Arginine vasopressin (AVP) was suggested to contribute to cardiovascular risk and type 2 diabetes in patients with metabolic syndrome. The proinflammatory cytokine interleukin (IL)-1 is able to induce AVP secretion and plays a causal role in cardiovascular mortality and type 2 diabetes. We investigated in two studies whether copeptin levels - the surrogate marker for AVP - are regulated by IL-1-mediated chronic inflammation in patients with metabolic syndrome. Study A was a prospective, interventional, single-arm study (2014-2016). Study B was a randomized, placebo-controlled, double-blind study (2016-2017). n = 73 (Study A) and n = 66 (Study B) adult patients with metabolic syndrome were treated with 100 mg anakinra or placebo (only in study B) twice daily for 1 day (study A) and 28 days (study B). Fasting blood samples were drawn at day 1, 7, and 28 of treatment for measurement of serum copeptin. Patients with chronic low-grade inflammation (C-reactive protein levels ≥2 mg/L) and BMI >35 kg/m2 had higher baseline copeptin levels (7.7 (IQR 4.9-11.9) vs 5.8 (IQR 3.9-9.3) pmol/L, Pinflamm = 0.009; 7.8 (IQR 5.4-11.7) vs 4.9 (IQR 3.7-9.8) pmol/L, PBMI = 0.008). Copeptin levels did not change either in the anakinra or in the placebo group and remained stable throughout the treatment (P = 0.44). Subgroup analyses did not reveal effect modifications. Therefore, we conclude that, although IL-1-mediated inflammation is associated with increased circulating copeptin levels, antagonizing IL-1 does not significantly alter copeptin levels in patients with metabolic syndrome.
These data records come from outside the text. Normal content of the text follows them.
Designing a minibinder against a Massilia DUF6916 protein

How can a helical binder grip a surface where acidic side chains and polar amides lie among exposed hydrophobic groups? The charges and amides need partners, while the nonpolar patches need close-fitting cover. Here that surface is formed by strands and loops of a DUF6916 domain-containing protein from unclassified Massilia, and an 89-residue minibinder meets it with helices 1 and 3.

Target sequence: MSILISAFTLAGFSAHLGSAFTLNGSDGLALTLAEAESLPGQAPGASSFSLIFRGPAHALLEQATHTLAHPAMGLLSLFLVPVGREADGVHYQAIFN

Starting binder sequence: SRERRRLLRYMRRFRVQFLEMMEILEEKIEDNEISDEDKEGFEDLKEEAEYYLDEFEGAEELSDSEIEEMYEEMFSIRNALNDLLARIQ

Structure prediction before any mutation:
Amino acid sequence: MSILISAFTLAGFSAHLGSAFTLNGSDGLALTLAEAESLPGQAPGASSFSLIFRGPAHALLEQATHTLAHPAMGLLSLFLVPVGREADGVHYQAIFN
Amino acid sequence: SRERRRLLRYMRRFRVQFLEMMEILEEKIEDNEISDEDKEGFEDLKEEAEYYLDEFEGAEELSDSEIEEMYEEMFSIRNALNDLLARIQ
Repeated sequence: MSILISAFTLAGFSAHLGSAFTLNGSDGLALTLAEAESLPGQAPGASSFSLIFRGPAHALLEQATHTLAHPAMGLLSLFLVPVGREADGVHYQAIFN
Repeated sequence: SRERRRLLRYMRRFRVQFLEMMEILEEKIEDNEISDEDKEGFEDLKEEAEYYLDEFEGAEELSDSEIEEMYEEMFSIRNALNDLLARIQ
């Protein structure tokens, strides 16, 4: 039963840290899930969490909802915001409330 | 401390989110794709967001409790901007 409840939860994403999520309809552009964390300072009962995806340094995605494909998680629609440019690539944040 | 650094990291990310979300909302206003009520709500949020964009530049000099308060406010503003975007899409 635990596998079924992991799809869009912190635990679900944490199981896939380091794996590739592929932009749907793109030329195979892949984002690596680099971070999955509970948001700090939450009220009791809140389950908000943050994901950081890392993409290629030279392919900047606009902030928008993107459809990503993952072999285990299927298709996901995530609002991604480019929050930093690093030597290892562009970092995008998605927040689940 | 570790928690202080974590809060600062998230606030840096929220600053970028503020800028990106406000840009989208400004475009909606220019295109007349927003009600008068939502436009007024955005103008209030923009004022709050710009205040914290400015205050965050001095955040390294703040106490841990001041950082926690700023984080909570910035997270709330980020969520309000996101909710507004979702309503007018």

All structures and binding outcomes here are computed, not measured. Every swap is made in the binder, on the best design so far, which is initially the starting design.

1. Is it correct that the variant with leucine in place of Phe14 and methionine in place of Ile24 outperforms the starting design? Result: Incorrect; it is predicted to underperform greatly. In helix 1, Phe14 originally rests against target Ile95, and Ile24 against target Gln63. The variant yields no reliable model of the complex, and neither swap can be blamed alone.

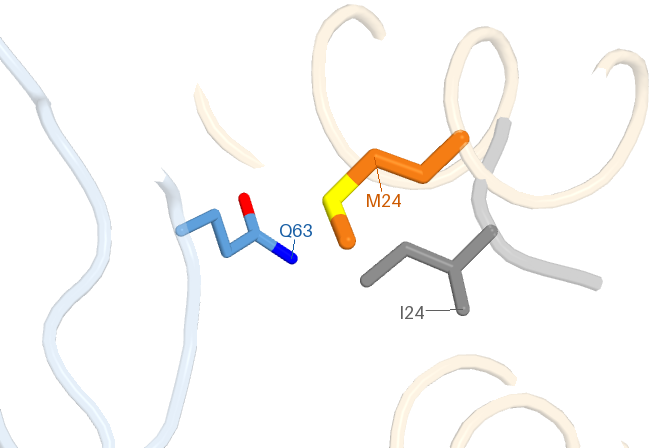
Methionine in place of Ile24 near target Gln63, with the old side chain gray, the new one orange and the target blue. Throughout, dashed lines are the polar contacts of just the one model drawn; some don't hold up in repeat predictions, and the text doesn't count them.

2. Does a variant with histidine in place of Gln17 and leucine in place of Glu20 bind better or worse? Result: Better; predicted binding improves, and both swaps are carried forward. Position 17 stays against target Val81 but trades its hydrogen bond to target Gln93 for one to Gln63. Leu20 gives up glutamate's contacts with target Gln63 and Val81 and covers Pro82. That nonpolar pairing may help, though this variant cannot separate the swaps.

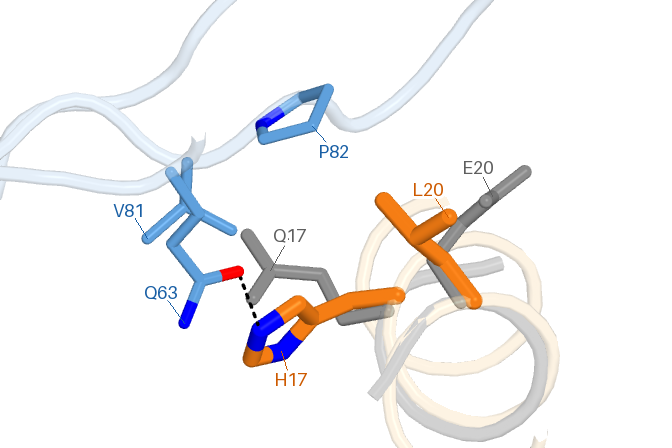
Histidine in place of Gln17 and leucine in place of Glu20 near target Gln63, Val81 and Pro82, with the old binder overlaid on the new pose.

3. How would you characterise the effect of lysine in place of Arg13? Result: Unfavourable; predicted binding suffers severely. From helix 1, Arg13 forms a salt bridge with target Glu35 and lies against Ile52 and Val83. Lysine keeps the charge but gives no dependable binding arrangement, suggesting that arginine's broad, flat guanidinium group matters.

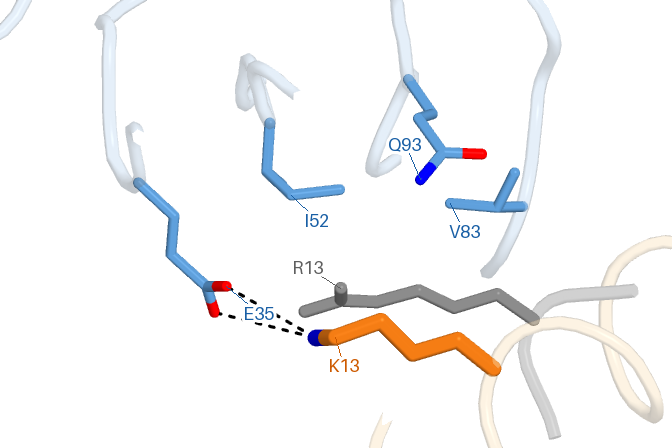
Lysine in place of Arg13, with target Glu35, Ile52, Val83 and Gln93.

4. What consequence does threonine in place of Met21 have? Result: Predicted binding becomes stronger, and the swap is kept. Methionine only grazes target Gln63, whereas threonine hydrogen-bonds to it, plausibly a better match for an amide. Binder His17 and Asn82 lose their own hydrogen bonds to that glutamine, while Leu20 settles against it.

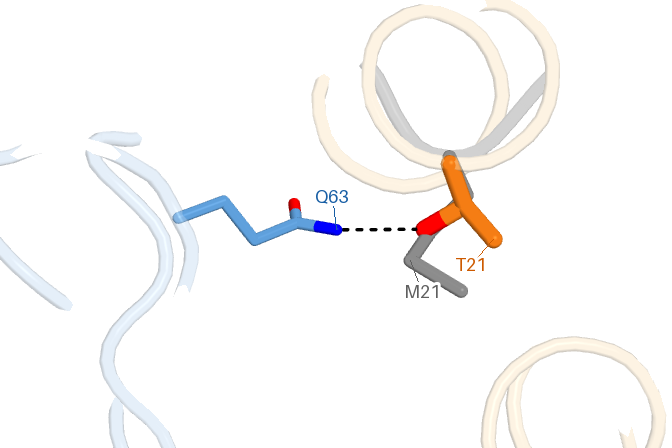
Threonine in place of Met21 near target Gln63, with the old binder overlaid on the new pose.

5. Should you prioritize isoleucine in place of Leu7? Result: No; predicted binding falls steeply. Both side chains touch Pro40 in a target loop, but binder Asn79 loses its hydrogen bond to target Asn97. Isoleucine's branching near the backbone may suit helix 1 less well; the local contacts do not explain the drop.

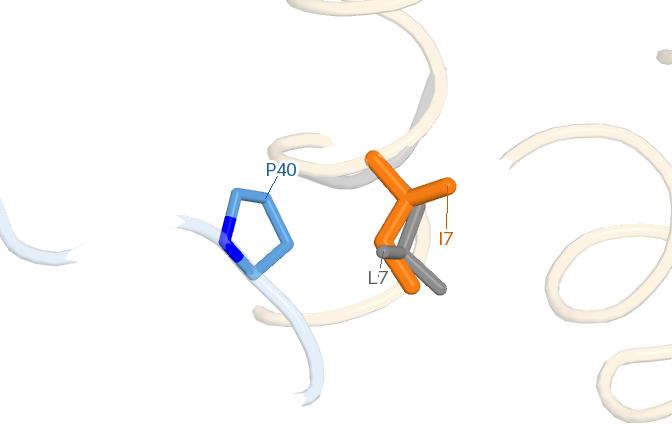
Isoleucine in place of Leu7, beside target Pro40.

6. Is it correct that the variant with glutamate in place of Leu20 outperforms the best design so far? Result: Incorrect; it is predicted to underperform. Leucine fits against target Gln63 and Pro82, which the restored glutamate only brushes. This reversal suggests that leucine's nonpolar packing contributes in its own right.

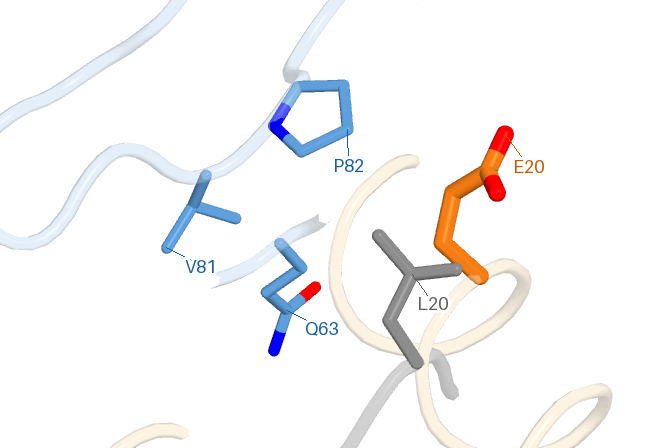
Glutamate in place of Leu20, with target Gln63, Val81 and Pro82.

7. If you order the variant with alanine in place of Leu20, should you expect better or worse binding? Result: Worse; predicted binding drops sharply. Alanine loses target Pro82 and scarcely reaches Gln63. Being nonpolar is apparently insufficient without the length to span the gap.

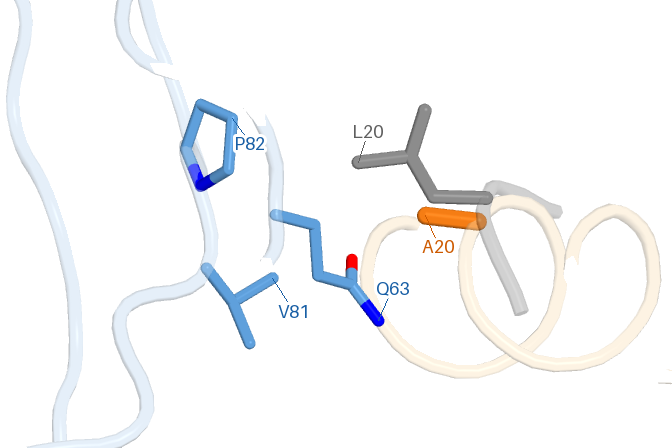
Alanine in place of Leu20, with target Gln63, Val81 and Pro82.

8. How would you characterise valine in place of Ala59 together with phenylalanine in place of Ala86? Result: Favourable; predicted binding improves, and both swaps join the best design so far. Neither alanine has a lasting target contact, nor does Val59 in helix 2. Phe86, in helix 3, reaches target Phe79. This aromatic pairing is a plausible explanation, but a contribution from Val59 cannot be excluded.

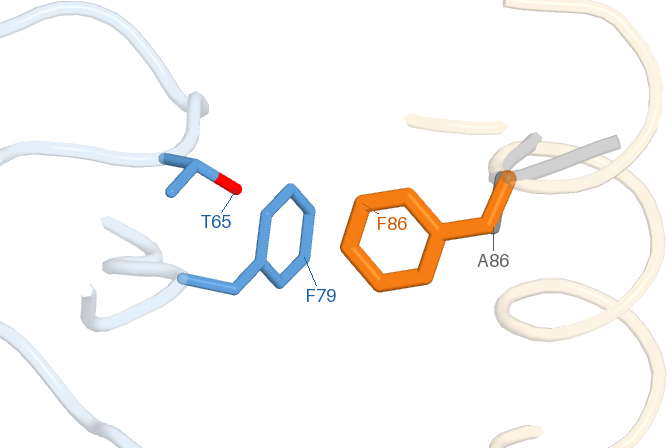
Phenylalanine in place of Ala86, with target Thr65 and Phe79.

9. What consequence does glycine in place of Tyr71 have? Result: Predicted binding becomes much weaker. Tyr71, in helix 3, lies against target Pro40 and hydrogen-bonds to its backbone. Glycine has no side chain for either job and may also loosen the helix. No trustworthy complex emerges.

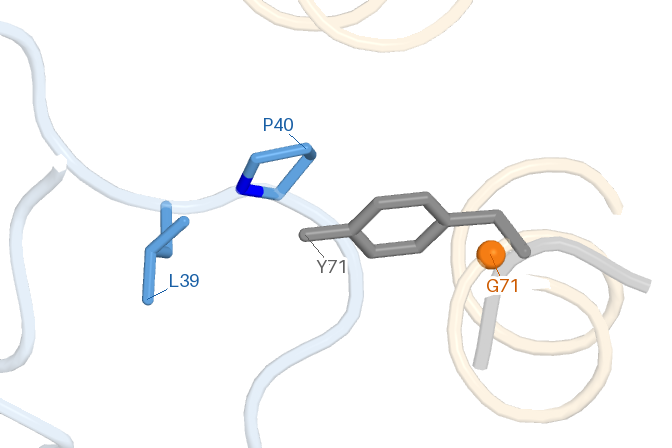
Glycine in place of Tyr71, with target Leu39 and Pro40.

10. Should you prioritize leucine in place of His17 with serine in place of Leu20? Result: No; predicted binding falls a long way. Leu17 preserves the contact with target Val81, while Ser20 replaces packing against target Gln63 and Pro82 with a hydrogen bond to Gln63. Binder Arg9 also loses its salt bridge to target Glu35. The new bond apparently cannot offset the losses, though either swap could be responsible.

精氨酸加压素(AVP)被认为与代谢综合征患者的心血管风险和2型糖尿病有关。促炎细胞因子白细胞介素(IL)-1能够诱导AVP分泌,并在心血管死亡率和2型糖尿病中起因果作用。我们在两项研究中调查了作为AVP替代标志物的 copeptin 水平是否受代谢综合征患者中IL-1介导的慢性炎症调节。研究A是一项前瞻性、干预性、单臂研究(2014 - 2016年)。研究B是一项随机、安慰剂对照、双盲研究(2016 - 2017年)。73名(研究A)和66名(研究B)患有代谢综合征的成年患者每天两次接受100 mg阿那白滞素或安慰剂(仅在研究B中)治疗,治疗1天(研究A)和28天(研究B)。在治疗的第1天、第7天和第28天采集空腹血样以测量血清 copeptin。患有慢性低度炎症(C反应蛋白水平≥2 mg/L)且BMI>35 kg/m² 的患者基线 copeptin 水平较高(7.7(四分位间距4.9 - 11.9)对5.8(四分位间距3.9 - 9.3)pmol/L,P炎症 = 0.009;7.8(四分位间距5.4 - 11.7)对4.9(四分位间距3.7 - 9.8)pmol/L,P体重指数 = 0.008)。阿那白滞素组和安慰剂组的copeptin水平均未改变,且在整个治疗过程中保持稳定(P = 0.44)。亚组分析未发现效应修饰。因此,我们得出结论,尽管IL-1介导的炎症与循环中copeptin水平升高有关,但拮抗IL-1并不会显著改变代谢综合征患者的copeptin水平。